Planning crucial on waterfront

September 22nd, 2008

This week’s Providence Business News features an article about the “National Strategy for the Marine Transportation System,” a new study released by the U.S. Committee on the Maritime Transportation System.  The report outlines the tremendous projected growth in international shipping volumes and the need to invest in our nation’s marine transportation infrastructure.

As the PBN’s article details, Rhode Island could benefit from investing in our ports, but a more coordinated policy is needed.

Standing out near the end of the dock at Promet Marine Services on a recent late summer day, Vice President Joel H. Cohen pointed to a semi-abandoned property sitting a few hundred yards south. The privately owned site includes two brick buildings on 6.5 acres that’s mostly vacant, Cohen said.

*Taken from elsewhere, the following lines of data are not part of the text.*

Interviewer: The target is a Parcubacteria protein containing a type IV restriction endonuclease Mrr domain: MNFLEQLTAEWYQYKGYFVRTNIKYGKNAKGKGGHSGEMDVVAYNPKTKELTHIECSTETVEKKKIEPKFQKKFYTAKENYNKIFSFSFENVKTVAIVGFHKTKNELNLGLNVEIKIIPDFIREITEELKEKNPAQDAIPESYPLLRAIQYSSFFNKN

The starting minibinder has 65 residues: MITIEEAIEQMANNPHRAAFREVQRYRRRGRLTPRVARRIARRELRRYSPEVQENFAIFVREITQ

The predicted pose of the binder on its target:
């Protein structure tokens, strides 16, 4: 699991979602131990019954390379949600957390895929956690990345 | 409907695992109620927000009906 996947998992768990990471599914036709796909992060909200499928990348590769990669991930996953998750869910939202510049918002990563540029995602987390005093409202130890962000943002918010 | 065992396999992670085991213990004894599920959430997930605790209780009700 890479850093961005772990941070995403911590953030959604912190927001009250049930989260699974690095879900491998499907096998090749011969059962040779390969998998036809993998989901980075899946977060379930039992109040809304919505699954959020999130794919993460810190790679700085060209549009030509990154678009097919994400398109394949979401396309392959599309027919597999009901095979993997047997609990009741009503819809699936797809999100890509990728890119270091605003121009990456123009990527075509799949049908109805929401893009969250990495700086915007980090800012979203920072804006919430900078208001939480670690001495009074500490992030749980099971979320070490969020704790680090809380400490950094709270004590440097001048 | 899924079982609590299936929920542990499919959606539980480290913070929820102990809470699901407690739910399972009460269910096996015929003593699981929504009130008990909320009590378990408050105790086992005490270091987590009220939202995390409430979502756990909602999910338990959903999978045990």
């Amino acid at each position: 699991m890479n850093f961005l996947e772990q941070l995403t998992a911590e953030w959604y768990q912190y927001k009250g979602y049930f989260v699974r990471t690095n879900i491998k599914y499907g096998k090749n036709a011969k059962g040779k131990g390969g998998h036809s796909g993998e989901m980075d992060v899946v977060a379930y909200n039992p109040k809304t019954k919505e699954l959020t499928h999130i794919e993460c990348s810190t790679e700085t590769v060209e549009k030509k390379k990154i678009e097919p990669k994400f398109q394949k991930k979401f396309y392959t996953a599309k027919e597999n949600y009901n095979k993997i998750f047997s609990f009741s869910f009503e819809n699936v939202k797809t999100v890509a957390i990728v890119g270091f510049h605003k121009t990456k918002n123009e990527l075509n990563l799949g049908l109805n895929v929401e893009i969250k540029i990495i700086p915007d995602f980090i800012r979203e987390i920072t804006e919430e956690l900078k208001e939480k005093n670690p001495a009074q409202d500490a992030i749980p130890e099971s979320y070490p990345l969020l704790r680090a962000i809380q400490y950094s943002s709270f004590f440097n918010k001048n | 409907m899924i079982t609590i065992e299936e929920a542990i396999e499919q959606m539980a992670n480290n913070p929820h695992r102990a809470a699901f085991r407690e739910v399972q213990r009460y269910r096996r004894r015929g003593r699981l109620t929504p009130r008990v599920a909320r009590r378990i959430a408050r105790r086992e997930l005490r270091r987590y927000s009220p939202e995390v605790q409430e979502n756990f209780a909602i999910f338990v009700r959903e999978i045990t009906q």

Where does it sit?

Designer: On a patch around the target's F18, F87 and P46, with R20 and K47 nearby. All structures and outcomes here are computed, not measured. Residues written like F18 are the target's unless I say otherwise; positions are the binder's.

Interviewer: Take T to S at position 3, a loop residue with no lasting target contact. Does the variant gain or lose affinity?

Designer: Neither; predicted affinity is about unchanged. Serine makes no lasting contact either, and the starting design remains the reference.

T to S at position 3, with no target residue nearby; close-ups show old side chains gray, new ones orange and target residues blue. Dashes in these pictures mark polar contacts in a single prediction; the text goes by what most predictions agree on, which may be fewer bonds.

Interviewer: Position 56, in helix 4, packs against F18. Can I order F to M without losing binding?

It could become a prime spot to draw economic development in Rhode Island, he said. With an investment of about $30 million, a new pier and industrial business could be added, he said. Such an investment would require municipal support, he said.

“Anything on the waterfront requires a partnership with the federal government, but it [also] requires direction on the part of the state and the municipality,” Cohen said. “And it requires private enterprise to pull the whole thing together.”

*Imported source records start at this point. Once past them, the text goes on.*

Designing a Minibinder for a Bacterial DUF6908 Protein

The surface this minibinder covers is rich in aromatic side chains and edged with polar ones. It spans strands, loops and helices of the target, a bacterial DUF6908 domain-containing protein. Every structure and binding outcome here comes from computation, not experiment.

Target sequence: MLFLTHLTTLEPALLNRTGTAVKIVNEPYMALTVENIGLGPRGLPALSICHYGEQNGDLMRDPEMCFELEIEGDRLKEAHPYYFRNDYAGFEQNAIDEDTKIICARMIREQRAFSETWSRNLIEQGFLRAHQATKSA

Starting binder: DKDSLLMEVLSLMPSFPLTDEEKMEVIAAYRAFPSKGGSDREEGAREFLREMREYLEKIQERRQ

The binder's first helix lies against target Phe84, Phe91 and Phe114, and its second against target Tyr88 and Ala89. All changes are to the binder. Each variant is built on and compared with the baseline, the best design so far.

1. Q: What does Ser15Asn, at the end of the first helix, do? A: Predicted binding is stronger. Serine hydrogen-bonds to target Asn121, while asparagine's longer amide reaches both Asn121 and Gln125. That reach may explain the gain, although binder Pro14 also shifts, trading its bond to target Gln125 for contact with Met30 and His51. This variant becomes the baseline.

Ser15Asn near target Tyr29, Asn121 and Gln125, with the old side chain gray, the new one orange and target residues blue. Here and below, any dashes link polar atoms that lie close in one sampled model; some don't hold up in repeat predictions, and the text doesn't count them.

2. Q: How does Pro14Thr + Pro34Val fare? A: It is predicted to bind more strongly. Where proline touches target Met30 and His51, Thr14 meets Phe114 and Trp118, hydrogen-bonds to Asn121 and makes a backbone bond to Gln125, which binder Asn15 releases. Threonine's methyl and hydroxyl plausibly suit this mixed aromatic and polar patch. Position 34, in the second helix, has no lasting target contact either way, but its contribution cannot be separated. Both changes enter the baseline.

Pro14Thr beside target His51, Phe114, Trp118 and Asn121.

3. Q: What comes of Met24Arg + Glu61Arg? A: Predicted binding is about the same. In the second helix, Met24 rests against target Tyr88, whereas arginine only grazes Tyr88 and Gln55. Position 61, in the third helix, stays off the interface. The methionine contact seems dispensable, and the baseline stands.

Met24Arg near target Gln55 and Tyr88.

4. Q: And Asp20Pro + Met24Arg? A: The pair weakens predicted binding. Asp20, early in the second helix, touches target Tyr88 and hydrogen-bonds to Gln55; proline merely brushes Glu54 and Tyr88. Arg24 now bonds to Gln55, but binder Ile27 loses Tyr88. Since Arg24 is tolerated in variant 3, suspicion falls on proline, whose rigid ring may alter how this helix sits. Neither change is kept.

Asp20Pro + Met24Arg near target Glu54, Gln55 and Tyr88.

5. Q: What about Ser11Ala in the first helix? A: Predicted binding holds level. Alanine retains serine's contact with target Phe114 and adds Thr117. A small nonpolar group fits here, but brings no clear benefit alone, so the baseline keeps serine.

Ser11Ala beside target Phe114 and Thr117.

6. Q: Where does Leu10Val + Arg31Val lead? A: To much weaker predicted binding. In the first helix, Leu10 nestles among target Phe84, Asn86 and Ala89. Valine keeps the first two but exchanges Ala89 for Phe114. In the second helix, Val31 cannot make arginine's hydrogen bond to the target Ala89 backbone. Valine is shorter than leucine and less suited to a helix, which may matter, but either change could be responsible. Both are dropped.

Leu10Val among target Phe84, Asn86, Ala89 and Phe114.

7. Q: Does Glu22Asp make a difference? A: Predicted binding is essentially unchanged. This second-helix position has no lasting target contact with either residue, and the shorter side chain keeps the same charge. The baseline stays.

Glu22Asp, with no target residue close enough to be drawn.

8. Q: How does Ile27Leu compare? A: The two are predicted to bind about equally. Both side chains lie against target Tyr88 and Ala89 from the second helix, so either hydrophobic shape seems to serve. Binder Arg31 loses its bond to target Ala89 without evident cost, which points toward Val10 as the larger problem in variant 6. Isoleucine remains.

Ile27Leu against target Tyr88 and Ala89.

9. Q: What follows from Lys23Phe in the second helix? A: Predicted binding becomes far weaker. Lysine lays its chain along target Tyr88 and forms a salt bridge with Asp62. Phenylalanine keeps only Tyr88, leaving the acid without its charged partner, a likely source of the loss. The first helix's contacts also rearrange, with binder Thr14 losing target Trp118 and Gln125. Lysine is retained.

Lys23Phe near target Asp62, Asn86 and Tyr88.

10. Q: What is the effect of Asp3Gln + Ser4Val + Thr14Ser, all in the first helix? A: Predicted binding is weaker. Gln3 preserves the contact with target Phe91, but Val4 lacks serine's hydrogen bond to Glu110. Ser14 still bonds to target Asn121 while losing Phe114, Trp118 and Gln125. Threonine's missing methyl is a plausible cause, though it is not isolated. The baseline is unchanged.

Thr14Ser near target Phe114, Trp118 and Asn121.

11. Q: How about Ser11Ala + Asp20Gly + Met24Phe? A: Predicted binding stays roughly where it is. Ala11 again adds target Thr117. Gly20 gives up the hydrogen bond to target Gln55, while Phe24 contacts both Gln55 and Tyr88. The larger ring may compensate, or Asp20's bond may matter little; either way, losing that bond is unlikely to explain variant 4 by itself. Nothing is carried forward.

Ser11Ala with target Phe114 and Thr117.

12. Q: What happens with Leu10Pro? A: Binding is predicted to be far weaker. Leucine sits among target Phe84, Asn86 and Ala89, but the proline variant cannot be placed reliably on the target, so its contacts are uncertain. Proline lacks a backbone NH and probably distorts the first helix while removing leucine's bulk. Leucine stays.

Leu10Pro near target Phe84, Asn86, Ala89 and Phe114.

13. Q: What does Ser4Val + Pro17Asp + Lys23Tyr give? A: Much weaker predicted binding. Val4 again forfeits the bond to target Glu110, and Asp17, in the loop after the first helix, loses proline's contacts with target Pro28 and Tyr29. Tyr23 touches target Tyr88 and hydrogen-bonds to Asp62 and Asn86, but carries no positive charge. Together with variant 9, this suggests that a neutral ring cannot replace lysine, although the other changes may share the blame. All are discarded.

[Keith] Stokes’ [Newport County] Chamber is a supporter of the Waterfront Alliance. He said the way Providence handles waterfront zoning could have regional impacts, affecting the economy and local business.

“What we’re really trying to articulate is there needs to be ongoing support for working waterfronts across Narragansett Bay,” said Stokes, who also serves on the boards of both RIEDC and the Quonset Development Corporation.

In Portsmouth, where 42 acres are set to be “protected” waterfront industry in perpetuity, Stokes made it clear that supporting the maritime transportation industry with services will be increasingly important to Rhode Island in the future.

“By the very fact that more people are living on the waterfront, it has changed not only the use, but also the value” of that land, Stokes said. So it’s become either “unaffordable or near to impossible” to run a true working waterfront.

“If we didn’t [decide to rezone that land], we would loose this very vital [maritime] industry,” Stokes said. “What I think is the last true manufacturing industry in the state.”